▶ Exercise description
Output a faithful copy of the entries, every picture removed.

(Stored data entries)
┄┄┄┄┄┄

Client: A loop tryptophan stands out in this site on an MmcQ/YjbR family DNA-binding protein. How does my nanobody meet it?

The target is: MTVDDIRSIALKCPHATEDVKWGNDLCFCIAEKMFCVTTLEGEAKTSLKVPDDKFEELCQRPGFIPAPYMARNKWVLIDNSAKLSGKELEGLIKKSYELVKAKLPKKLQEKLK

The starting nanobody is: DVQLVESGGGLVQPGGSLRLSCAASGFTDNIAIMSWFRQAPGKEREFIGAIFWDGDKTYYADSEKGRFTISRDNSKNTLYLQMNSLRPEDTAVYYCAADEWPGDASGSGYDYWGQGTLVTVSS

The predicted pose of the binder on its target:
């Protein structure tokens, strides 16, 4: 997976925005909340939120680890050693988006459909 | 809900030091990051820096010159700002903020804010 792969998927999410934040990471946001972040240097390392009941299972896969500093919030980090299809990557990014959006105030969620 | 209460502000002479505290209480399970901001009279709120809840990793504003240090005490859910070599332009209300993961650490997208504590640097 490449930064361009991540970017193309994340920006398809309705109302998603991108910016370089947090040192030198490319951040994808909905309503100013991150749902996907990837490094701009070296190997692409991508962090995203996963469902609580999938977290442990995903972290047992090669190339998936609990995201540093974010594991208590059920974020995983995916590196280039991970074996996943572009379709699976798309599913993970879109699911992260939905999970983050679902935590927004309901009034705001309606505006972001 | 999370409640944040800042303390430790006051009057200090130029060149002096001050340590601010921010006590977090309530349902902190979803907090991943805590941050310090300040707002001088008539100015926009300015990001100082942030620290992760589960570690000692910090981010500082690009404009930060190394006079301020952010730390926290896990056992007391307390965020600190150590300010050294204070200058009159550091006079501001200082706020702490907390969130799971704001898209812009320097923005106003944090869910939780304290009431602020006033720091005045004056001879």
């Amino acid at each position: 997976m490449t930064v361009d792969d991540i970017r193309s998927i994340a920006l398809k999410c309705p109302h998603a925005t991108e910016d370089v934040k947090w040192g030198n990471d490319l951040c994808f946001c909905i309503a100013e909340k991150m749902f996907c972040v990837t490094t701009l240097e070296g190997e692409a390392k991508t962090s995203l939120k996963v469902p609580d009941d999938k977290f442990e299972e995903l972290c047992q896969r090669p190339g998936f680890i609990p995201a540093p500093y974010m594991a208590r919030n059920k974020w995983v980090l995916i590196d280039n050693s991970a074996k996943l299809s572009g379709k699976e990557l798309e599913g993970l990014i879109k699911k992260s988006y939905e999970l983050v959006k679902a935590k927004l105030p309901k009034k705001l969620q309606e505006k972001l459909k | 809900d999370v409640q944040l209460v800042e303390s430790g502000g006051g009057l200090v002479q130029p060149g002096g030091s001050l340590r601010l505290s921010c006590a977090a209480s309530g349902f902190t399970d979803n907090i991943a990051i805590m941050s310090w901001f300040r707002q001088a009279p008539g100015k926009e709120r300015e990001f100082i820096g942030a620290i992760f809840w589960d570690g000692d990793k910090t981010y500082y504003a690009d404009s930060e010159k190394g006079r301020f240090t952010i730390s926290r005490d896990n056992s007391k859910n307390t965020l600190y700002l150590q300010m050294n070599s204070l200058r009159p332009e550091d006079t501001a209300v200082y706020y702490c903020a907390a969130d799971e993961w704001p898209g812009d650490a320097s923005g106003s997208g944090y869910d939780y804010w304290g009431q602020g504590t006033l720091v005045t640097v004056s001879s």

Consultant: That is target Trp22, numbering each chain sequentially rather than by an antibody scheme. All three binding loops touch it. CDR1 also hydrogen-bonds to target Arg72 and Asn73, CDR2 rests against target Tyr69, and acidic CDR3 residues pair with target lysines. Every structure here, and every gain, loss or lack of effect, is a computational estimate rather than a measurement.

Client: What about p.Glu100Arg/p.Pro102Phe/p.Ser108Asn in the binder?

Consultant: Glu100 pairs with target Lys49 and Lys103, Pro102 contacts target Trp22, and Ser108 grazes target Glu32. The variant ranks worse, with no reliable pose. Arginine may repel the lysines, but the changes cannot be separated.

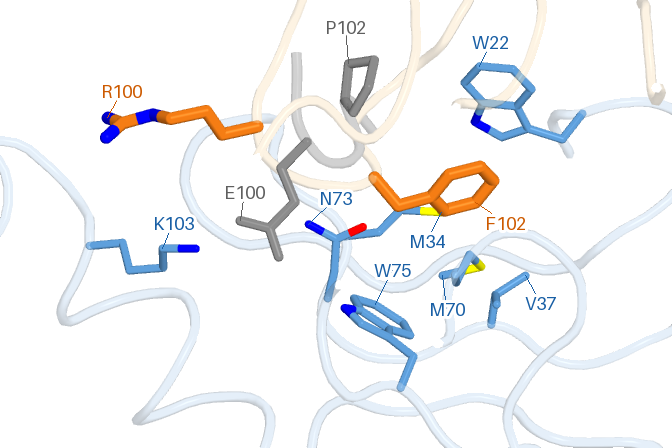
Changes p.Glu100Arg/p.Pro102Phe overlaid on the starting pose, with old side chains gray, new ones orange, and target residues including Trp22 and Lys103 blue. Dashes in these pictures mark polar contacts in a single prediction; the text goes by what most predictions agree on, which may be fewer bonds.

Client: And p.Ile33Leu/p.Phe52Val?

┄┄┄┄┄┄

▶ The completed task
Client: A loop tryptophan stands out in this site on an MmcQ/YjbR family DNA-binding protein. How does my nanobody meet it?

The target is: MTVDDIRSIALKCPHATEDVKWGNDLCFCIAEKMFCVTTLEGEAKTSLKVPDDKFEELCQRPGFIPAPYMARNKWVLIDNSAKLSGKELEGLIKKSYELVKAKLPKKLQEKLK

The starting nanobody is: DVQLVESGGGLVQPGGSLRLSCAASGFTDNIAIMSWFRQAPGKEREFIGAIFWDGDKTYYADSEKGRFTISRDNSKNTLYLQMNSLRPEDTAVYYCAADEWPGDASGSGYDYWGQGTLVTVSS

The predicted pose of the binder on its target:
């Protein structure tokens, strides 16, 4: 997976925005909340939120680890050693988006459909 | 809900030091990051820096010159700002903020804010 792969998927999410934040990471946001972040240097390392009941299972896969500093919030980090299809990557990014959006105030969620 | 209460502000002479505290209480399970901001009279709120809840990793504003240090005490859910070599332009209300993961650490997208504590640097 490449930064361009991540970017193309994340920006398809309705109302998603991108910016370089947090040192030198490319951040994808909905309503100013991150749902996907990837490094701009070296190997692409991508962090995203996963469902609580999938977290442990995903972290047992090669190339998936609990995201540093974010594991208590059920974020995983995916590196280039991970074996996943572009379709699976798309599913993970879109699911992260939905999970983050679902935590927004309901009034705001309606505006972001 | 999370409640944040800042303390430790006051009057200090130029060149002096001050340590601010921010006590977090309530349902902190979803907090991943805590941050310090300040707002001088008539100015926009300015990001100082942030620290992760589960570690000692910090981010500082690009404009930060190394006079301020952010730390926290896990056992007391307390965020600190150590300010050294204070200058009159550091006079501001200082706020702490907390969130799971704001898209812009320097923005106003944090869910939780304290009431602020006033720091005045004056001879």
């Amino acid at each position: 997976m490449t930064v361009d792969d991540i970017r193309s998927i994340a920006l398809k999410c309705p109302h998603a925005t991108e910016d370089v934040k947090w040192g030198n990471d490319l951040c994808f946001c909905i309503a100013e909340k991150m749902f996907c972040v990837t490094t701009l240097e070296g190997e692409a390392k991508t962090s995203l939120k996963v469902p609580d009941d999938k977290f442990e299972e995903l972290c047992q896969r090669p190339g998936f680890i609990p995201a540093p500093y974010m594991a208590r919030n059920k974020w995983v980090l995916i590196d280039n050693s991970a074996k996943l299809s572009g379709k699976e990557l798309e599913g993970l990014i879109k699911k992260s988006y939905e999970l983050v959006k679902a935590k927004l105030p309901k009034k705001l969620q309606e505006k972001l459909k | 809900d999370v409640q944040l209460v800042e303390s430790g502000g006051g009057l200090v002479q130029p060149g002096g030091s001050l340590r601010l505290s921010c006590a977090a209480s309530g349902f902190t399970d979803n907090i991943a990051i805590m941050s310090w901001f300040r707002q001088a009279p008539g100015k926009e709120r300015e990001f100082i820096g942030a620290i992760f809840w589960d570690g000692d990793k910090t981010y500082y504003a690009d404009s930060e010159k190394g006079r301020f240090t952010i730390s926290r005490d896990n056992s007391k859910n307390t965020l600190y700002l150590q300010m050294n070599s204070l200058r009159p332009e550091d006079t501001a209300v200082y706020y702490c903020a907390a969130d799971e993961w704001p898209g812009d650490a320097s923005g106003s997208g944090y869910d939780y804010w304290g009431q602020g504590t006033l720091v005045t640097v004056s001879s």

Consultant: That is target Trp22, numbering each chain sequentially rather than by an antibody scheme. All three binding loops touch it. CDR1 also hydrogen-bonds to target Arg72 and Asn73, CDR2 rests against target Tyr69, and acidic CDR3 residues pair with target lysines. Every structure here, and every gain, loss or lack of effect, is a computational estimate rather than a measurement.

Client: What about p.Glu100Arg/p.Pro102Phe/p.Ser108Asn in the binder?

Consultant: Glu100 pairs with target Lys49 and Lys103, Pro102 contacts target Trp22, and Ser108 grazes target Glu32. The variant ranks worse, with no reliable pose. Arginine may repel the lysines, but the changes cannot be separated.

Changes p.Glu100Arg/p.Pro102Phe overlaid on the starting pose, with old side chains gray, new ones orange, and target residues including Trp22 and Lys103 blue. Dashes in these pictures mark polar contacts in a single prediction; the text goes by what most predictions agree on, which may be fewer bonds.

Client: And p.Ile33Leu/p.Phe52Val?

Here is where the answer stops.